Female of the Species: Sono’s Pseudo-Allegory Reifies the Male Gaze
Superficially, there’s not too much new on hand in Sion Sono’s Tag, credited as the third of a whopping six features due out in 2015, each to most likely be juggled around the film festival circuit before a little luck sees them reach theatrical release next year thanks to the auteur’s continually growing cult audience (it’s fair to say he’s browbeating the output of native prolific provocateur, Takashi Miike). This latest lands somewhere on the more bizarro end of Sono’s eclectic spectrum, though is nowhere near as gonzo, batshit crazy as Why Don’t You Play in Hell? (2013) or last year’s gangster musical Tokyo Tribe. However, neither is this on par with the director’s more sterling titles, like the magnum opus Love Exposure (2008), the first chapter of his daunting “Hate” trilogy. Instead, this strange hybrid of fetishized violence and female empowered allegory contends with the inherent misogyny of its own parameters, though hardly offers much by way of realistic solutions.
Tag begins in traditional Sono fashion, a group of overly exuberant Japanese schoolgirls giggle, sing, and unabashedly pillow fight on a bus flying through the countryside. We hone in on the precocious Mitsuko (Reina Trendl), writing poetry while the other girls scream in jubilee around her. Suddenly, what we come to understand is a malicious, evil gust of wind (not unlike those blustery bursts from M. Night Shyamalan’s The Happening, 2008) decapitate all the girls on the bus as it slices the vehicle horizontally in half.

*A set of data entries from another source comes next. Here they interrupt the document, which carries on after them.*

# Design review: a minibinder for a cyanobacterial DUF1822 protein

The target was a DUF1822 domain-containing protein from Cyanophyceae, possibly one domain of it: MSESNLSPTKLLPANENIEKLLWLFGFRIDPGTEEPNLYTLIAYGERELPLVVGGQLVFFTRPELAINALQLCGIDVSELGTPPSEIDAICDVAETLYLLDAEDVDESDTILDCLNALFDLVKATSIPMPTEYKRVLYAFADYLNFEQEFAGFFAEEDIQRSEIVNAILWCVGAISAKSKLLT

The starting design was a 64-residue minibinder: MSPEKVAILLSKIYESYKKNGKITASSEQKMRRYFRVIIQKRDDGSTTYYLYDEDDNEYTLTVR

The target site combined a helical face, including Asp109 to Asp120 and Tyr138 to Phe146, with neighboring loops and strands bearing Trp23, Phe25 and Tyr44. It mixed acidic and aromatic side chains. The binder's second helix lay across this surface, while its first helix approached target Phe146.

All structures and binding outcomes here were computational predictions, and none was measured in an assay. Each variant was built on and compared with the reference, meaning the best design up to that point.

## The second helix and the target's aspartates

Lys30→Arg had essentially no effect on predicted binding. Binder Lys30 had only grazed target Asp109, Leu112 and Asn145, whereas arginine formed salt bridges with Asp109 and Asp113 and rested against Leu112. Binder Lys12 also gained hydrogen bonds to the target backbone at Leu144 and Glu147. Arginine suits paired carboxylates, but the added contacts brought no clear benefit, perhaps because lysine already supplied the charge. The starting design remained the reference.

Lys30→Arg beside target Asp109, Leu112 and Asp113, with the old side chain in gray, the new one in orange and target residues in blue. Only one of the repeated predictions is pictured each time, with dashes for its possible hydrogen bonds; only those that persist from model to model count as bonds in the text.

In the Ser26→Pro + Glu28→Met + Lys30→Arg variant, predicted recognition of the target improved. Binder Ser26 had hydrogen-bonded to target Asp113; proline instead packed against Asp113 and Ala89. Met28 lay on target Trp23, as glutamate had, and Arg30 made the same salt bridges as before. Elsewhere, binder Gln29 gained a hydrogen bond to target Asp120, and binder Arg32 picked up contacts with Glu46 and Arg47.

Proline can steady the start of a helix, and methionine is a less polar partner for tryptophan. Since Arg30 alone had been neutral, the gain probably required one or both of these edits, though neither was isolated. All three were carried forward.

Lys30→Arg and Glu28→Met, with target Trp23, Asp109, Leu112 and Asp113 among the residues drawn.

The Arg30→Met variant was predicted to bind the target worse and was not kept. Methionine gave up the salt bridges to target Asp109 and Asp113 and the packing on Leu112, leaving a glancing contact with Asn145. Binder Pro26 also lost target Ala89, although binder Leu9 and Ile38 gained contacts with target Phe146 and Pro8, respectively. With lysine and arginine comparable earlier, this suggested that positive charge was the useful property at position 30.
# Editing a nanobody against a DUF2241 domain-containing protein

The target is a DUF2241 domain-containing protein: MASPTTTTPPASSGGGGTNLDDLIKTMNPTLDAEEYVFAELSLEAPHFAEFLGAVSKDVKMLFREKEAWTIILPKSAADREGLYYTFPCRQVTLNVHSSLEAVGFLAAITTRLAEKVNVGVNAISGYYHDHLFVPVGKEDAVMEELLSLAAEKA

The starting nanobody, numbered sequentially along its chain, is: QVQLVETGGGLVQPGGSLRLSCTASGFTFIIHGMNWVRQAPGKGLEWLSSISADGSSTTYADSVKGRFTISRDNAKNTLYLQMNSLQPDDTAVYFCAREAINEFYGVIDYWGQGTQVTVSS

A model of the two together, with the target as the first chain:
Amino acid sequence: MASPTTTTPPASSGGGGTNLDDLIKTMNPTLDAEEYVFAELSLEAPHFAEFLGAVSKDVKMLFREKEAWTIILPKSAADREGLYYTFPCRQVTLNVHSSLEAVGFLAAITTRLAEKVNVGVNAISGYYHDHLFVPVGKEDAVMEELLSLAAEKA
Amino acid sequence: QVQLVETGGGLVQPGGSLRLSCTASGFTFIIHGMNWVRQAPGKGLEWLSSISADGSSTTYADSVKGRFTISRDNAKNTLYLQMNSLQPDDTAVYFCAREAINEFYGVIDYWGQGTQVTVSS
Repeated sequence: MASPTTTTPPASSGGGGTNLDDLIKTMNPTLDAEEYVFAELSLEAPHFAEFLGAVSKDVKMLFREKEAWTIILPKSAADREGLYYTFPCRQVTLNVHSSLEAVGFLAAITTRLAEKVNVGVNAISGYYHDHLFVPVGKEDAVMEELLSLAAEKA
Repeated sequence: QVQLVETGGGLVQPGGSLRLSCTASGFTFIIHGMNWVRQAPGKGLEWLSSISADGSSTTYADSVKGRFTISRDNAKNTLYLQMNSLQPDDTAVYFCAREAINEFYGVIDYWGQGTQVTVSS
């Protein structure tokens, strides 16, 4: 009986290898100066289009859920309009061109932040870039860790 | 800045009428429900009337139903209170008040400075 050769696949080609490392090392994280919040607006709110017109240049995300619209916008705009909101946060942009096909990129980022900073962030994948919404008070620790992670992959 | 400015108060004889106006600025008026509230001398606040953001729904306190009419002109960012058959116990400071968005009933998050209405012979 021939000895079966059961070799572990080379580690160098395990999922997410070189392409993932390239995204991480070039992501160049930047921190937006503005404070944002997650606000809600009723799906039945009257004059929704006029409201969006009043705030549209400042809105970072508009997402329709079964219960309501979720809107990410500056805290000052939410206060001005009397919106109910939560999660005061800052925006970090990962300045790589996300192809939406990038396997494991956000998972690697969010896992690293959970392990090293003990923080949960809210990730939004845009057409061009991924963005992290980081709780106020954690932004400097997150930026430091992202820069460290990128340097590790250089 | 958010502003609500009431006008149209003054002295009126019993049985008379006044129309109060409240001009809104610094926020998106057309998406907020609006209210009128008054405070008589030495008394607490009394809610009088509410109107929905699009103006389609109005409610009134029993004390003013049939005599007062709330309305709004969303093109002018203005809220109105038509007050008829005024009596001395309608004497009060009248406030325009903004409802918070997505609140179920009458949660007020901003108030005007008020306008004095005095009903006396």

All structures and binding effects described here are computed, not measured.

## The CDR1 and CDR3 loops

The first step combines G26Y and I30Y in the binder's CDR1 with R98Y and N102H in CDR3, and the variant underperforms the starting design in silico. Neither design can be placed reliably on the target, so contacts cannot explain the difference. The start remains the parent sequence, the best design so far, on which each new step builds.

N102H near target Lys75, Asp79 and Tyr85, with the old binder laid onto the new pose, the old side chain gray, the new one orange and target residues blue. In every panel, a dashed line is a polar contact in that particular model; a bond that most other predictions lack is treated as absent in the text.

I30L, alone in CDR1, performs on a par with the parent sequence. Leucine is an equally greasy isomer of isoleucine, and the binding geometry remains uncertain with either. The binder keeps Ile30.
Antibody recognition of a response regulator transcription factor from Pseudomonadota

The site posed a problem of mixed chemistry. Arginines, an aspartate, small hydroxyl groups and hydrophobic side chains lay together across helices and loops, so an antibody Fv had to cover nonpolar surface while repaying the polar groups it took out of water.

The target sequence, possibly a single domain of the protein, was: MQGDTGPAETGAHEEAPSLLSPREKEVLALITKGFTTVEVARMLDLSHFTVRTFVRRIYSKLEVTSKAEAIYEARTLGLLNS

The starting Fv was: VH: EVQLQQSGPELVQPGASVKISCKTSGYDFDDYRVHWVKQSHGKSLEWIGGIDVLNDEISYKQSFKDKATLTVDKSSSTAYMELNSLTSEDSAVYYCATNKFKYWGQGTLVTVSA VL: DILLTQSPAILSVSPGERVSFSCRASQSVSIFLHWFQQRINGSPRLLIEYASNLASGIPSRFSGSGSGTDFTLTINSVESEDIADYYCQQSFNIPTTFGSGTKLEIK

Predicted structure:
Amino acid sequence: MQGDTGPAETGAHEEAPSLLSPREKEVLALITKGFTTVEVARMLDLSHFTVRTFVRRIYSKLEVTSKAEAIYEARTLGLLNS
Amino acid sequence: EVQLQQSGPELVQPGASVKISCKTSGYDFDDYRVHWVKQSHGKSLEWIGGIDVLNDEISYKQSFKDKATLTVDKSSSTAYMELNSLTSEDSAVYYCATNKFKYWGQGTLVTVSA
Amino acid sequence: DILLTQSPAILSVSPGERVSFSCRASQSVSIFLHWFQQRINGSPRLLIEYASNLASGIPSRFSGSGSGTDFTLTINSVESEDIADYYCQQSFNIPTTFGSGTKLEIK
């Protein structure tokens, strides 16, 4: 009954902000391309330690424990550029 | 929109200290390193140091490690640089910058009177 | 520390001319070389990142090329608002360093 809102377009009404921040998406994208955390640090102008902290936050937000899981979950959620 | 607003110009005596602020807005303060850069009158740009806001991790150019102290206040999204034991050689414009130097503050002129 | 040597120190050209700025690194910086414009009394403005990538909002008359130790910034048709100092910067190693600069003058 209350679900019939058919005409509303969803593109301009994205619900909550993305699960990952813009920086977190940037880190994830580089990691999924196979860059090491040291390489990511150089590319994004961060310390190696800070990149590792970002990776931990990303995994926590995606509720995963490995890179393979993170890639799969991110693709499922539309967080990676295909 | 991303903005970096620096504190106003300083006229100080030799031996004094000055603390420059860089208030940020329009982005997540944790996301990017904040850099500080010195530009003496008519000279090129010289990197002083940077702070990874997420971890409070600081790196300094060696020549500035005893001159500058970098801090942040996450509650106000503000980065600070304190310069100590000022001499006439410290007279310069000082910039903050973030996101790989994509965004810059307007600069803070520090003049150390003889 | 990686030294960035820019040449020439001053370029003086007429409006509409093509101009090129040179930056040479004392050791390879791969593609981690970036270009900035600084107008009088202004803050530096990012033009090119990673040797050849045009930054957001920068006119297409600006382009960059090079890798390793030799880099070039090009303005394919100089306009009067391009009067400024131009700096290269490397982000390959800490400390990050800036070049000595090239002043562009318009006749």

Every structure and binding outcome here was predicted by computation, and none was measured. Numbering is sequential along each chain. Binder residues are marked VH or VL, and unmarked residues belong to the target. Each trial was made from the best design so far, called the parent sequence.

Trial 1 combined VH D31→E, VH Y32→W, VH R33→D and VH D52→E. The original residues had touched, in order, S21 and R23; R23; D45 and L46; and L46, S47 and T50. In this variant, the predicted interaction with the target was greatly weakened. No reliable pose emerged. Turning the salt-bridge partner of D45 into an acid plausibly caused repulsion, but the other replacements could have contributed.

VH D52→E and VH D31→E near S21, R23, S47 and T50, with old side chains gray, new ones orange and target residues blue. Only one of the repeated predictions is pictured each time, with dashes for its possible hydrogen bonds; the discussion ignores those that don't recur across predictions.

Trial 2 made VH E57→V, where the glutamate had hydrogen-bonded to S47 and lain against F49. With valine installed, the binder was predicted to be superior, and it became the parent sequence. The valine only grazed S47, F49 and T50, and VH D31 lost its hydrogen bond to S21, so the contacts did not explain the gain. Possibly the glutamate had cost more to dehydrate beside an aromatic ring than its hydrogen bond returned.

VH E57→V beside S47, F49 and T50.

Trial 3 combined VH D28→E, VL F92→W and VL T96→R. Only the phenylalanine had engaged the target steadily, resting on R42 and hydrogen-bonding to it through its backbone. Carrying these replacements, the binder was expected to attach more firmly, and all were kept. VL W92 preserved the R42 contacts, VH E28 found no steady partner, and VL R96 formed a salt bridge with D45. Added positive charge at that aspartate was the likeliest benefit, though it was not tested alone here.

Fleeing from the wind forever at her back, a handful of others die in similar fashion before she somehow ends up at school where all her classmates know her but she remembers nothing. As she grows close awfully fast with a sympathetic schoolmate, her reverie is broken when two female teachers suddenly open fire on the students, and again Mitsuko is on the run. Next, she wakes up as a twenty five year old named Keiko (Mariko Shinoda), about to be married, but in a ceremony that quickly devolves into something grotesque, with a groom wearing an ominous animal mask. She wakes up again as a marathon runner, Izumi (Erina Mano), soon chased by the wind and the gun-wielding teachers from previous segments.

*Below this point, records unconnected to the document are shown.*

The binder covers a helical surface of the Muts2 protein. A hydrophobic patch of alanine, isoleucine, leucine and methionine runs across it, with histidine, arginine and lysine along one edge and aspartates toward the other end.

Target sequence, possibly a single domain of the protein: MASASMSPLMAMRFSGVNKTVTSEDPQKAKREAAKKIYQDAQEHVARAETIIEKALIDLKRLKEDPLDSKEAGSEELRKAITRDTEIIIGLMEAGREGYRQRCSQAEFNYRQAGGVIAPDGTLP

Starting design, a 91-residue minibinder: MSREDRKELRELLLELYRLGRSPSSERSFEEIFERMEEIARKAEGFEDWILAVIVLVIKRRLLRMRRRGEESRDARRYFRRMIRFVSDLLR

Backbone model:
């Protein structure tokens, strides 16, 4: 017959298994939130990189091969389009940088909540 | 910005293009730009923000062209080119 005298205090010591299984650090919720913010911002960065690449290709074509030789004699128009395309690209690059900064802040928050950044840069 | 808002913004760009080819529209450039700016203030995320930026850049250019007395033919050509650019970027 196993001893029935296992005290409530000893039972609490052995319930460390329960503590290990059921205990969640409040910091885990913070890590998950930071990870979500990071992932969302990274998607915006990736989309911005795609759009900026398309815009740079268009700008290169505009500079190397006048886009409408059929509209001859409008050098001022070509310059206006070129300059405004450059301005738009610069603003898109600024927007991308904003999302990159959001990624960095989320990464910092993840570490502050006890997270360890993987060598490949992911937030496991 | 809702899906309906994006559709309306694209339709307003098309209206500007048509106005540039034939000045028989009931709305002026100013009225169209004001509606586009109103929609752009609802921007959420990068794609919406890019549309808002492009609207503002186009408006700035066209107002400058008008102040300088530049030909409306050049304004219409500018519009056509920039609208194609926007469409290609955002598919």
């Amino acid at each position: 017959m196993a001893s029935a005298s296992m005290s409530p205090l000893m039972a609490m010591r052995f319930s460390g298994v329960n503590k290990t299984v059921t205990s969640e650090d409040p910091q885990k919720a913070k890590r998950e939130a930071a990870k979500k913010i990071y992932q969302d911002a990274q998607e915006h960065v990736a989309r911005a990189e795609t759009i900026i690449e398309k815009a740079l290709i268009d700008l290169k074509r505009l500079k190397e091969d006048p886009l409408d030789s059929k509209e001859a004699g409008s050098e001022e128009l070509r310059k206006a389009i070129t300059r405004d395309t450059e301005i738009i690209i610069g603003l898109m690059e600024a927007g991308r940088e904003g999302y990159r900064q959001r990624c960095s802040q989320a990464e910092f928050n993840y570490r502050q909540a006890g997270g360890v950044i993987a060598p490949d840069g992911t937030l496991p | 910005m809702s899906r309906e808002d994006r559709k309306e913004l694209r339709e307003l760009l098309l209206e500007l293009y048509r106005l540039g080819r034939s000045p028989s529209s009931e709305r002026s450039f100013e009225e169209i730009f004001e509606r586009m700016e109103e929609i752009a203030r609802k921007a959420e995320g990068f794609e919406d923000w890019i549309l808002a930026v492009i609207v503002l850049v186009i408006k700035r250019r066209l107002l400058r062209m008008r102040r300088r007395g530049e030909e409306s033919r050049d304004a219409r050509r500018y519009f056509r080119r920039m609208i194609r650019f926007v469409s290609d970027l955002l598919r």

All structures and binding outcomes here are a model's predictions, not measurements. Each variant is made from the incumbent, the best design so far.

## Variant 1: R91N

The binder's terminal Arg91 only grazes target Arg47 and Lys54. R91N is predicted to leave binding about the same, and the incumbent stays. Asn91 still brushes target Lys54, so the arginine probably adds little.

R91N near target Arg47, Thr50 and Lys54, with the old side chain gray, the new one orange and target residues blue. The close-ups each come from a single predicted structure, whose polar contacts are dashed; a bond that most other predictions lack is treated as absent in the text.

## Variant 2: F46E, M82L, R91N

In the tradition of ultra-violent Japanese Grand Guignol, Tag feels awfully similar in its depiction of riotous violence as countless other films of its ilk. Its opening sequence, in particular, is reminiscent of how Sono’s 2001 The Suicide Club opens. Limbs blown off, spraying blood, and an endless parade of screaming victims lends the film the sheen of cartoonish, manga violence, even though the source inspiration is a 2001 novel Yusuke Yamada. Reportedly, Sono has taken liberties with this adaptation, morphing its content to transpire in a world of almost entirely female inhabitants, with its main protagonist learning the mechanism that is the key to the endless cycle of violence she’s subjected to. As such, Tag does manage to convey an interesting metaphor as pertaining to the violent, misogynistic depiction of women in genre cinema and beyond, but only in the sense it highlights these situations as problematic in the first place. Sono devilishly plays with familiar tropes of men directing expendable female characters, including the obvious leanings toward the lesbian tension in one of the film’s strands.
It would be unfair to reveal what exactly is going on in Tag, for if you sit through its slim running time long enough, you’ll find an intriguing concept at play, even though the film’s monotony kills the energy before we get there.
Reviewed on August 3 at the 2015 Fantasia Film Festival. 85 Mins.